* Prompt
State how many lines of the material below contain the word "onto". Add nothing else.

* Records to process

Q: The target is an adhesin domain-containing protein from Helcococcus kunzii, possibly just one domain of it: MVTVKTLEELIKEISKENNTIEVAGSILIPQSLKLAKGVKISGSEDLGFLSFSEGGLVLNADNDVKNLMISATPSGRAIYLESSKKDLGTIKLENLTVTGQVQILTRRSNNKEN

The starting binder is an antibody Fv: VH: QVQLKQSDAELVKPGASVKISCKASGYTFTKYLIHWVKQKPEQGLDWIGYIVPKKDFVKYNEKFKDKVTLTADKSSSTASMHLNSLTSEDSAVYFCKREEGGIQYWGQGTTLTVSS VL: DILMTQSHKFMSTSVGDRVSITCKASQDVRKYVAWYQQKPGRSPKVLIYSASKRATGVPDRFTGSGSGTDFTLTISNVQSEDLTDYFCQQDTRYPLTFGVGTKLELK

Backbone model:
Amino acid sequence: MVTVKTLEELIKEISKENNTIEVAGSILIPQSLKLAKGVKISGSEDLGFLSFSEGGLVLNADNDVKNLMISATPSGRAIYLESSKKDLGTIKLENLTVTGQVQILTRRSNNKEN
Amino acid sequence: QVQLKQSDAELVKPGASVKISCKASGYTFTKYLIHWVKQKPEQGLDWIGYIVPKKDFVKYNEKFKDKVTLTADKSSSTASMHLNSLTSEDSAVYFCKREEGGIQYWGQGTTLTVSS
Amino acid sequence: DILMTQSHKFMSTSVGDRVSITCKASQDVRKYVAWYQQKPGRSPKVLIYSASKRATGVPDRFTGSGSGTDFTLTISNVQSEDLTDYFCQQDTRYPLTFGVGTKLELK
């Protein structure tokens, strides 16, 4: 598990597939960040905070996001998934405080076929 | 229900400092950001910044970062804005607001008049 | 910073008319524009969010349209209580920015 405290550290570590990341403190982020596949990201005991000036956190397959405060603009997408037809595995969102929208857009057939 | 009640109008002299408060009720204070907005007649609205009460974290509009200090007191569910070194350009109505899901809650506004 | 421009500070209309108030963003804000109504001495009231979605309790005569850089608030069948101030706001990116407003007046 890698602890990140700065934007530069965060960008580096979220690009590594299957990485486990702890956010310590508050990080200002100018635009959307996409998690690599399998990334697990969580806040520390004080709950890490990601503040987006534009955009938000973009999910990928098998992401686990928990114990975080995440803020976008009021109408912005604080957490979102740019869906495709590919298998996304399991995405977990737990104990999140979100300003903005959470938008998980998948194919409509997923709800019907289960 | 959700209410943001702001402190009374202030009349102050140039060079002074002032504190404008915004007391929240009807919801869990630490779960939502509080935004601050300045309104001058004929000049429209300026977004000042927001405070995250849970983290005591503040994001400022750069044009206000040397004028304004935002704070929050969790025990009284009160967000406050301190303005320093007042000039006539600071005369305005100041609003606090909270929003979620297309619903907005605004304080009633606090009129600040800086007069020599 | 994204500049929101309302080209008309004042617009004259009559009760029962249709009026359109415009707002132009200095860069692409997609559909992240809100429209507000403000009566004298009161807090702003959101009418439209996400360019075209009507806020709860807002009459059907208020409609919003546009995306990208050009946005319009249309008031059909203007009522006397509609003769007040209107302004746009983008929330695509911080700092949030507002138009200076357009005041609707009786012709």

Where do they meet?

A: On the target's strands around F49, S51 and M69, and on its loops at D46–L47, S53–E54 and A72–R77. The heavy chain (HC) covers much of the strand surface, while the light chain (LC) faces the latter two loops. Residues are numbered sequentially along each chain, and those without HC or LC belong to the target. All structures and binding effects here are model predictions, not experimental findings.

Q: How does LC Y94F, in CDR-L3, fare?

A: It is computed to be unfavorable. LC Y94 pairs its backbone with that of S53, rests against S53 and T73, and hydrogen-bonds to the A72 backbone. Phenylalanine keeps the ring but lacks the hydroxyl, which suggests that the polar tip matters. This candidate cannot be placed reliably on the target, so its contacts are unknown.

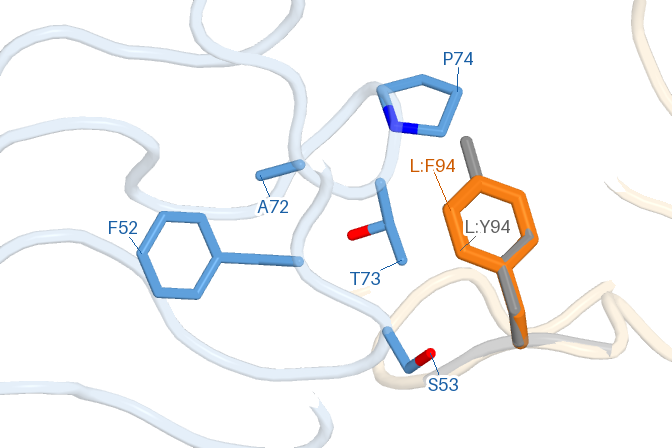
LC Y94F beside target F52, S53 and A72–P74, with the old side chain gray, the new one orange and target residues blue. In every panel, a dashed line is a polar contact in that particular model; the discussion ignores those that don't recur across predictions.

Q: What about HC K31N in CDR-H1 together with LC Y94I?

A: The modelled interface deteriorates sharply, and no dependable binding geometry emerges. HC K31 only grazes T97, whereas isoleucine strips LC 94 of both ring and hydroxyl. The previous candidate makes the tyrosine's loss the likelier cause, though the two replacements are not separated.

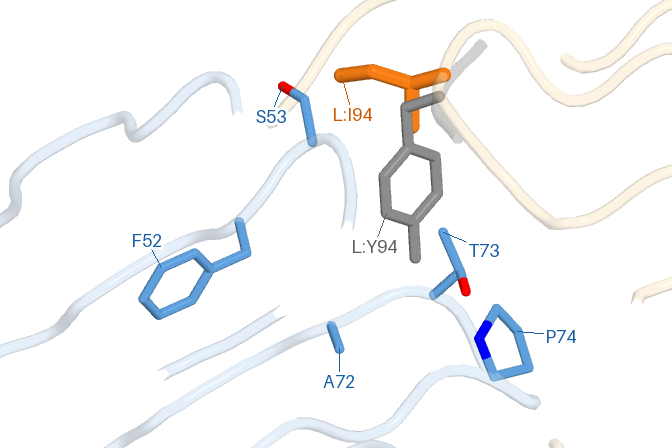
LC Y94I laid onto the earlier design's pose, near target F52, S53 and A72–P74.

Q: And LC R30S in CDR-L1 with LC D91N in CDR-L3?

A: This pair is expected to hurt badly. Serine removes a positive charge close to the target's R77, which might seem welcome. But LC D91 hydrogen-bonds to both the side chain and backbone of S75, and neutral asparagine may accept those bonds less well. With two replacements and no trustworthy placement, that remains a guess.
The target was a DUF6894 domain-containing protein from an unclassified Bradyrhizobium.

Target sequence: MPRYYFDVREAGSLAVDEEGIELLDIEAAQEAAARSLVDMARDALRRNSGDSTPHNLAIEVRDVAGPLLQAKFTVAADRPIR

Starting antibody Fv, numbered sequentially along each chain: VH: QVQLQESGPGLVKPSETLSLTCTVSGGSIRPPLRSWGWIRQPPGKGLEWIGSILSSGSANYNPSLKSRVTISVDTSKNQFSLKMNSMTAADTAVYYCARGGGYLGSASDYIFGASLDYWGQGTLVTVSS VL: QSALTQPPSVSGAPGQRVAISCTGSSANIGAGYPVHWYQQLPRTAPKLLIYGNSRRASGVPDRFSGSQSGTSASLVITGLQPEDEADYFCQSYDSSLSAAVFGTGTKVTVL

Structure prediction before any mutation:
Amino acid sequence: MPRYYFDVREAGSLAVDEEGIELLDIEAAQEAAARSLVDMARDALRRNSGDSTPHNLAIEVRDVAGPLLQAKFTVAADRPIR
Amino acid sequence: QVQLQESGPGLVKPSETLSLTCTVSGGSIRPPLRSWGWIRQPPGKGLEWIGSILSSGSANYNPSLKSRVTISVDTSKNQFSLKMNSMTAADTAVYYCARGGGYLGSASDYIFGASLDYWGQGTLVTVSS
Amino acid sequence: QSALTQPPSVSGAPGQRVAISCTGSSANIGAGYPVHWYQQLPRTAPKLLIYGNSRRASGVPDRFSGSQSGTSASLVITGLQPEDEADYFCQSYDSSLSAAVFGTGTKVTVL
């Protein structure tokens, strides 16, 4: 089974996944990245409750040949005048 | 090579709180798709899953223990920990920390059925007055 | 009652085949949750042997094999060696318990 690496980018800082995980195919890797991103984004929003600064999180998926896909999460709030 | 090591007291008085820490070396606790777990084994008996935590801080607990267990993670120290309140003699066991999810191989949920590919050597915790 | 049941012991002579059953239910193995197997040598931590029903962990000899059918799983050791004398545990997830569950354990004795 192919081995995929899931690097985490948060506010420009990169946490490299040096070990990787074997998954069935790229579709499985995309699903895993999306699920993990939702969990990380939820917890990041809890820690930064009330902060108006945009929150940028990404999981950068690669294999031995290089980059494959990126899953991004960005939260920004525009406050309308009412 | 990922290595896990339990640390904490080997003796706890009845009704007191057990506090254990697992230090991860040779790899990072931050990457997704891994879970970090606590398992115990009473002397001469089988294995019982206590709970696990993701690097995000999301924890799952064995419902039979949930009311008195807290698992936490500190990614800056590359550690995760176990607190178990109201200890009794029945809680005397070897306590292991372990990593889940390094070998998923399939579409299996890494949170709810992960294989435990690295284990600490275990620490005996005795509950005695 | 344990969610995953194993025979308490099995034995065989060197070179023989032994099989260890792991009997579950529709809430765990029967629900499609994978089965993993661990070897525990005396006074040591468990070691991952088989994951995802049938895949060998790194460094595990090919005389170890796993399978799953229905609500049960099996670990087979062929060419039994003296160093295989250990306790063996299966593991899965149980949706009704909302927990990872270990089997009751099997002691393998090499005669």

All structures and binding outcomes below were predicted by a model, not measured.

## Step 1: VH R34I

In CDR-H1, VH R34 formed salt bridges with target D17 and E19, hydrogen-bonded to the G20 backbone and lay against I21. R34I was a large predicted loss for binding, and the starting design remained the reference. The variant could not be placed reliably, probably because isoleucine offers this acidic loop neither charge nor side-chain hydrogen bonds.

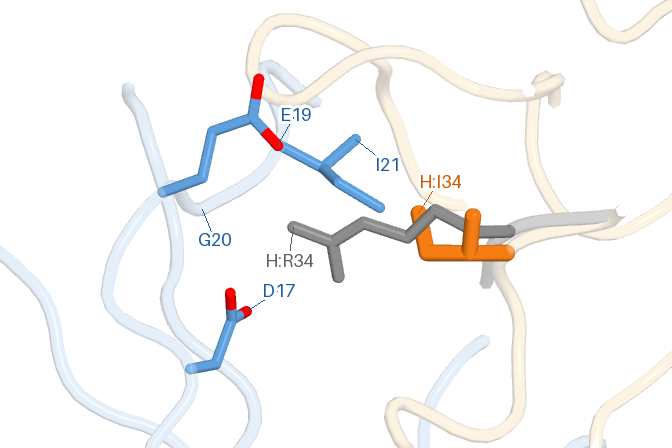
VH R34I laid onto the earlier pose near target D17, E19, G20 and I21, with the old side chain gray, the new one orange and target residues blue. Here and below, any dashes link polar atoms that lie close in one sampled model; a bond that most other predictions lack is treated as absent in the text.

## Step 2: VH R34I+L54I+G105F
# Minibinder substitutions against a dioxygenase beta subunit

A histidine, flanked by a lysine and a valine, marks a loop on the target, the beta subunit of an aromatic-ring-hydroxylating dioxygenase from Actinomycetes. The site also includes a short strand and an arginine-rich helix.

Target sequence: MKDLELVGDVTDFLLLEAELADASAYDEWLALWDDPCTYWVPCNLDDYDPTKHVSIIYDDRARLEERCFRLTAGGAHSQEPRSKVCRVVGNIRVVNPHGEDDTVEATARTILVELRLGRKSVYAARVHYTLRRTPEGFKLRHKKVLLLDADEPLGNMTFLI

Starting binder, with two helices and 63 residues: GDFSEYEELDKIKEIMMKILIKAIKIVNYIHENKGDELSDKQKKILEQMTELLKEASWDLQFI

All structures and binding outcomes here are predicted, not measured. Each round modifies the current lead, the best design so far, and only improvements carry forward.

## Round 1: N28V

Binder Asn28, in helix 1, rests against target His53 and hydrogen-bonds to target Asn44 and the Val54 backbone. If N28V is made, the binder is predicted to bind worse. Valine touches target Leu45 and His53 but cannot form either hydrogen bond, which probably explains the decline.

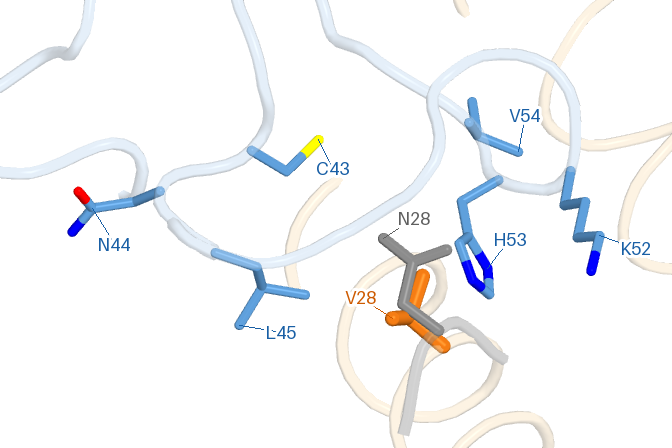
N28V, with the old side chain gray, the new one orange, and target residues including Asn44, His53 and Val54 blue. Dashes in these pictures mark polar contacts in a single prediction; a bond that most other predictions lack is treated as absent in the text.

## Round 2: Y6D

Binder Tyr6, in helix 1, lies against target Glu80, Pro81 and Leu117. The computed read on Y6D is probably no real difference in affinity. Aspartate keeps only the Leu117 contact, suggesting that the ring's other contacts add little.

* Problem solution
2